MS security response blog entry:
Based on our investigation, this exploit code could allow an attacker to execute arbitrary code on the user’s system. We also want you to know that we’re aware that this vulnerability is being actively exploited. Thus far the attacks appear targeted and very limited. We’ve actually been working on an update that addresses this vulnerability and our goal is to have it ready for the October release, or before if we see widespread attacks.
• In a Web-based attack scenario, an attacker could host a Web site that contains a Web page that is used to exploit this vulnerability. In addition, compromised Web sites and Web sites that accept or host user-provided content or advertisements could contain specially crafted content that could exploit this vulnerability. In all cases, however, an attacker would have no way to force users to visit these Web sites. Instead, an attacker would have to persuade users to visit the Web site, typically by getting them to click a link in an e-mail message or instant messenger message that takes users to the attacker’s Web site.

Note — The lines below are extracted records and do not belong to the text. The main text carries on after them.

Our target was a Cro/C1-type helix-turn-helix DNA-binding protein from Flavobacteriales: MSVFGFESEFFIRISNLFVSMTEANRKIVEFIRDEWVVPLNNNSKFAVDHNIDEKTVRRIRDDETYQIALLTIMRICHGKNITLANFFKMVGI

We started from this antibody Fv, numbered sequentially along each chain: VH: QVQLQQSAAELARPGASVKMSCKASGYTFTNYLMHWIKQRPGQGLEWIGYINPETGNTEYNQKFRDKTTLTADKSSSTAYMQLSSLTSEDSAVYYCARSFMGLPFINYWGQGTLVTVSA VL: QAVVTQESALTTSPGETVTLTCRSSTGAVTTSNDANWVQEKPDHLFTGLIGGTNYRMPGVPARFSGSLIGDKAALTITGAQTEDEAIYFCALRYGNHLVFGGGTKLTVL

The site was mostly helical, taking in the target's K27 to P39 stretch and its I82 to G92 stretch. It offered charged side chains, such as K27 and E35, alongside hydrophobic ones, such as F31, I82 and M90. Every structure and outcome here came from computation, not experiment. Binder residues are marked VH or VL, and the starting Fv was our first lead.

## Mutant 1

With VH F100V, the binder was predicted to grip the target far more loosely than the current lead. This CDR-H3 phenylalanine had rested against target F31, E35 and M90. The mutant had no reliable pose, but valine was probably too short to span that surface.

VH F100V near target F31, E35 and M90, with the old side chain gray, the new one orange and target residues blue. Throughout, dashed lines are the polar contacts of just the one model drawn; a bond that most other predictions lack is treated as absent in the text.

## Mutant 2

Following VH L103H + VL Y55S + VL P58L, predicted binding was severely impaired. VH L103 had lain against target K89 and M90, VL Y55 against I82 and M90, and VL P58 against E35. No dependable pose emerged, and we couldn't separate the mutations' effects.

• An attacker who successfully exploited this vulnerability could gain the same user rights as the local user. Users whose accounts are configured to have fewer user rights on the system could be less impacted than users who operate with administrative user rights.
• In an e-mail based attack of this exploit, customers who read e-mail in plain text are at less risk from this vulnerability. Instead users would have to either click on a link that would take them to a malicious Web site or open an attachment to be at risk from this vulnerability.
• By default, Internet Explorer on Windows Server 2003 runs in a restricted mode that is known as Enhanced Security Configuration. This mode mitigates this vulnerability because Binary and Script Behaviors are disabled by default in the Internet zone.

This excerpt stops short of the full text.